*** Opening of Data to examine ***

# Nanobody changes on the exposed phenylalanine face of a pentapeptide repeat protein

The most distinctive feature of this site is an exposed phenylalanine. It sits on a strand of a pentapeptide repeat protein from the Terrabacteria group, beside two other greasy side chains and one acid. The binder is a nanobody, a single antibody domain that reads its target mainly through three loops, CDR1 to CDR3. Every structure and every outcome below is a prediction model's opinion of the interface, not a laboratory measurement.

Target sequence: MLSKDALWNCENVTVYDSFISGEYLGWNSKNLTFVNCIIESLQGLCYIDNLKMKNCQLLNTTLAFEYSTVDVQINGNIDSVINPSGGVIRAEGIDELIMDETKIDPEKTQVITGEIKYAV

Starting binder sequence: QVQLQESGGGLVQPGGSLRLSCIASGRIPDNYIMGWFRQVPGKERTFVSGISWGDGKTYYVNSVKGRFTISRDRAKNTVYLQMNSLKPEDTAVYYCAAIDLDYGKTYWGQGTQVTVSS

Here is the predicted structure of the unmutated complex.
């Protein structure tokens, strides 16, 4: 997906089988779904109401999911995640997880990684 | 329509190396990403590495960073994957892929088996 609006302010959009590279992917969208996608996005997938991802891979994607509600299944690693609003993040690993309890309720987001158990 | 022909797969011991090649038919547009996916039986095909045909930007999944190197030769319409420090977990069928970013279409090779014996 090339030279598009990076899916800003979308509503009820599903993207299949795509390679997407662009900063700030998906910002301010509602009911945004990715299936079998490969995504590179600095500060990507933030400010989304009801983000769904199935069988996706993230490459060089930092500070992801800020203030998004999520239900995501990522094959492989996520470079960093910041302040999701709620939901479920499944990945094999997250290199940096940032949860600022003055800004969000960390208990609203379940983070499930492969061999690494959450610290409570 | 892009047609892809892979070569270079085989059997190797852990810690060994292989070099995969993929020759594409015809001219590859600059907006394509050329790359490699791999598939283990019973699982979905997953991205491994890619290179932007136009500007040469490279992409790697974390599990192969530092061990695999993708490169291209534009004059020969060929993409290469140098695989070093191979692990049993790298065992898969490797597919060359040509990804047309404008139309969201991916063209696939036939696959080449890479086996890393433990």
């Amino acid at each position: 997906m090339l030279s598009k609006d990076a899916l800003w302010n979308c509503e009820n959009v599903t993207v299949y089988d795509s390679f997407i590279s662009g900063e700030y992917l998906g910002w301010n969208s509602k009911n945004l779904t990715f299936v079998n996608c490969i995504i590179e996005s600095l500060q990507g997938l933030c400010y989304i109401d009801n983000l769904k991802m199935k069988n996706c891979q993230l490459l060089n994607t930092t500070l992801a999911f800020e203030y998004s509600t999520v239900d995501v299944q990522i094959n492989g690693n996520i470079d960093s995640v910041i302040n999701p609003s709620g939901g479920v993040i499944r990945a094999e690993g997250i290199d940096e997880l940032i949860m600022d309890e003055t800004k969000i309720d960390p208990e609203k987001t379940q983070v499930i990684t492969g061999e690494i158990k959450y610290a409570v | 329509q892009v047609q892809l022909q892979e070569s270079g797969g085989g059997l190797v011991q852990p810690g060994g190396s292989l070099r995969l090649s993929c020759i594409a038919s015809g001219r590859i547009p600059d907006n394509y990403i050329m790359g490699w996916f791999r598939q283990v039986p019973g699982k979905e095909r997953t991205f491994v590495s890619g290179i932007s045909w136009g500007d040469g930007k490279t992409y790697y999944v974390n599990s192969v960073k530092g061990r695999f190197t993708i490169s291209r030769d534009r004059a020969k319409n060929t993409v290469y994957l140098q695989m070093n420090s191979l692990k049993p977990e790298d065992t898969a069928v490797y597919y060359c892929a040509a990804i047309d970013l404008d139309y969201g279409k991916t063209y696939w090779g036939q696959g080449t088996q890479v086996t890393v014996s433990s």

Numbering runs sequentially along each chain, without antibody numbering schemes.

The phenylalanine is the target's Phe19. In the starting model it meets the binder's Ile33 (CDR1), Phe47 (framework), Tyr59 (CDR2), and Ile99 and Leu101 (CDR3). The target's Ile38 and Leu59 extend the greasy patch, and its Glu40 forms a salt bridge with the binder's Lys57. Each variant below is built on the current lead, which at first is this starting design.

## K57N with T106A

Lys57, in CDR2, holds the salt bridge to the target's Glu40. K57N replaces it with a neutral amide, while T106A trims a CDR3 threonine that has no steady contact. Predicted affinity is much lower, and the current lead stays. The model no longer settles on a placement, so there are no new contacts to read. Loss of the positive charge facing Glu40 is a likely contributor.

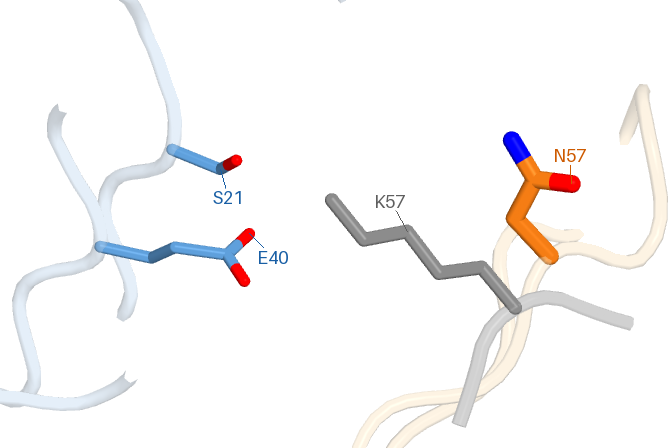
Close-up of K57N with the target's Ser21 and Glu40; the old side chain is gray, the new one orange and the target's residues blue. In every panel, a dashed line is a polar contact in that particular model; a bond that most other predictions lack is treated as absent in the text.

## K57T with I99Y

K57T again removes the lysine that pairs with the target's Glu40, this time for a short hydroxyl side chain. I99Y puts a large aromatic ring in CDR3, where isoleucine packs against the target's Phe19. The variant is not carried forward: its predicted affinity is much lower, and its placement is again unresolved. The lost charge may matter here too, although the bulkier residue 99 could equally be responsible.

*** Close of Data to examine ***

Reproduce the listing exactly, images omitted.

Task output:
# Nanobody changes on the exposed phenylalanine face of a pentapeptide repeat protein

The most distinctive feature of this site is an exposed phenylalanine. It sits on a strand of a pentapeptide repeat protein from the Terrabacteria group, beside two other greasy side chains and one acid. The binder is a nanobody, a single antibody domain that reads its target mainly through three loops, CDR1 to CDR3. Every structure and every outcome below is a prediction model's opinion of the interface, not a laboratory measurement.

Target sequence: MLSKDALWNCENVTVYDSFISGEYLGWNSKNLTFVNCIIESLQGLCYIDNLKMKNCQLLNTTLAFEYSTVDVQINGNIDSVINPSGGVIRAEGIDELIMDETKIDPEKTQVITGEIKYAV

Starting binder sequence: QVQLQESGGGLVQPGGSLRLSCIASGRIPDNYIMGWFRQVPGKERTFVSGISWGDGKTYYVNSVKGRFTISRDRAKNTVYLQMNSLKPEDTAVYYCAAIDLDYGKTYWGQGTQVTVSS

Here is the predicted structure of the unmutated complex.
């Protein structure tokens, strides 16, 4: 997906089988779904109401999911995640997880990684 | 329509190396990403590495960073994957892929088996 609006302010959009590279992917969208996608996005997938991802891979994607509600299944690693609003993040690993309890309720987001158990 | 022909797969011991090649038919547009996916039986095909045909930007999944190197030769319409420090977990069928970013279409090779014996 090339030279598009990076899916800003979308509503009820599903993207299949795509390679997407662009900063700030998906910002301010509602009911945004990715299936079998490969995504590179600095500060990507933030400010989304009801983000769904199935069988996706993230490459060089930092500070992801800020203030998004999520239900995501990522094959492989996520470079960093910041302040999701709620939901479920499944990945094999997250290199940096940032949860600022003055800004969000960390208990609203379940983070499930492969061999690494959450610290409570 | 892009047609892809892979070569270079085989059997190797852990810690060994292989070099995969993929020759594409015809001219590859600059907006394509050329790359490699791999598939283990019973699982979905997953991205491994890619290179932007136009500007040469490279992409790697974390599990192969530092061990695999993708490169291209534009004059020969060929993409290469140098695989070093191979692990049993790298065992898969490797597919060359040509990804047309404008139309969201991916063209696939036939696959080449890479086996890393433990």
């Amino acid at each position: 997906m090339l030279s598009k609006d990076a899916l800003w302010n979308c509503e009820n959009v599903t993207v299949y089988d795509s390679f997407i590279s662009g900063e700030y992917l998906g910002w301010n969208s509602k009911n945004l779904t990715f299936v079998n996608c490969i995504i590179e996005s600095l500060q990507g997938l933030c400010y989304i109401d009801n983000l769904k991802m199935k069988n996706c891979q993230l490459l060089n994607t930092t500070l992801a999911f800020e203030y998004s509600t999520v239900d995501v299944q990522i094959n492989g690693n996520i470079d960093s995640v910041i302040n999701p609003s709620g939901g479920v993040i499944r990945a094999e690993g997250i290199d940096e997880l940032i949860m600022d309890e003055t800004k969000i309720d960390p208990e609203k987001t379940q983070v499930i990684t492969g061999e690494i158990k959450y610290a409570v | 329509q892009v047609q892809l022909q892979e070569s270079g797969g085989g059997l190797v011991q852990p810690g060994g190396s292989l070099r995969l090649s993929c020759i594409a038919s015809g001219r590859i547009p600059d907006n394509y990403i050329m790359g490699w996916f791999r598939q283990v039986p019973g699982k979905e095909r997953t991205f491994v590495s890619g290179i932007s045909w136009g500007d040469g930007k490279t992409y790697y999944v974390n599990s192969v960073k530092g061990r695999f190197t993708i490169s291209r030769d534009r004059a020969k319409n060929t993409v290469y994957l140098q695989m070093n420090s191979l692990k049993p977990e790298d065992t898969a069928v490797y597919y060359c892929a040509a990804i047309d970013l404008d139309y969201g279409k991916t063209y696939w090779g036939q696959g080449t088996q890479v086996t890393v014996s433990s």

Numbering runs sequentially along each chain, without antibody numbering schemes.

The phenylalanine is the target's Phe19. In the starting model it meets the binder's Ile33 (CDR1), Phe47 (framework), Tyr59 (CDR2), and Ile99 and Leu101 (CDR3). The target's Ile38 and Leu59 extend the greasy patch, and its Glu40 forms a salt bridge with the binder's Lys57. Each variant below is built on the current lead, which at first is this starting design.

## K57N with T106A

Lys57, in CDR2, holds the salt bridge to the target's Glu40. K57N replaces it with a neutral amide, while T106A trims a CDR3 threonine that has no steady contact. Predicted affinity is much lower, and the current lead stays. The model no longer settles on a placement, so there are no new contacts to read. Loss of the positive charge facing Glu40 is a likely contributor.

Close-up of K57N with the target's Ser21 and Glu40; the old side chain is gray, the new one orange and the target's residues blue. In every panel, a dashed line is a polar contact in that particular model; a bond that most other predictions lack is treated as absent in the text.

## K57T with I99Y

K57T again removes the lysine that pairs with the target's Glu40, this time for a short hydroxyl side chain. I99Y puts a large aromatic ring in CDR3, where isoleucine packs against the target's Phe19. The variant is not carried forward: its predicted affinity is much lower, and its placement is again unresolved. The lost charge may matter here too, although the bulkier residue 99 could equally be responsible.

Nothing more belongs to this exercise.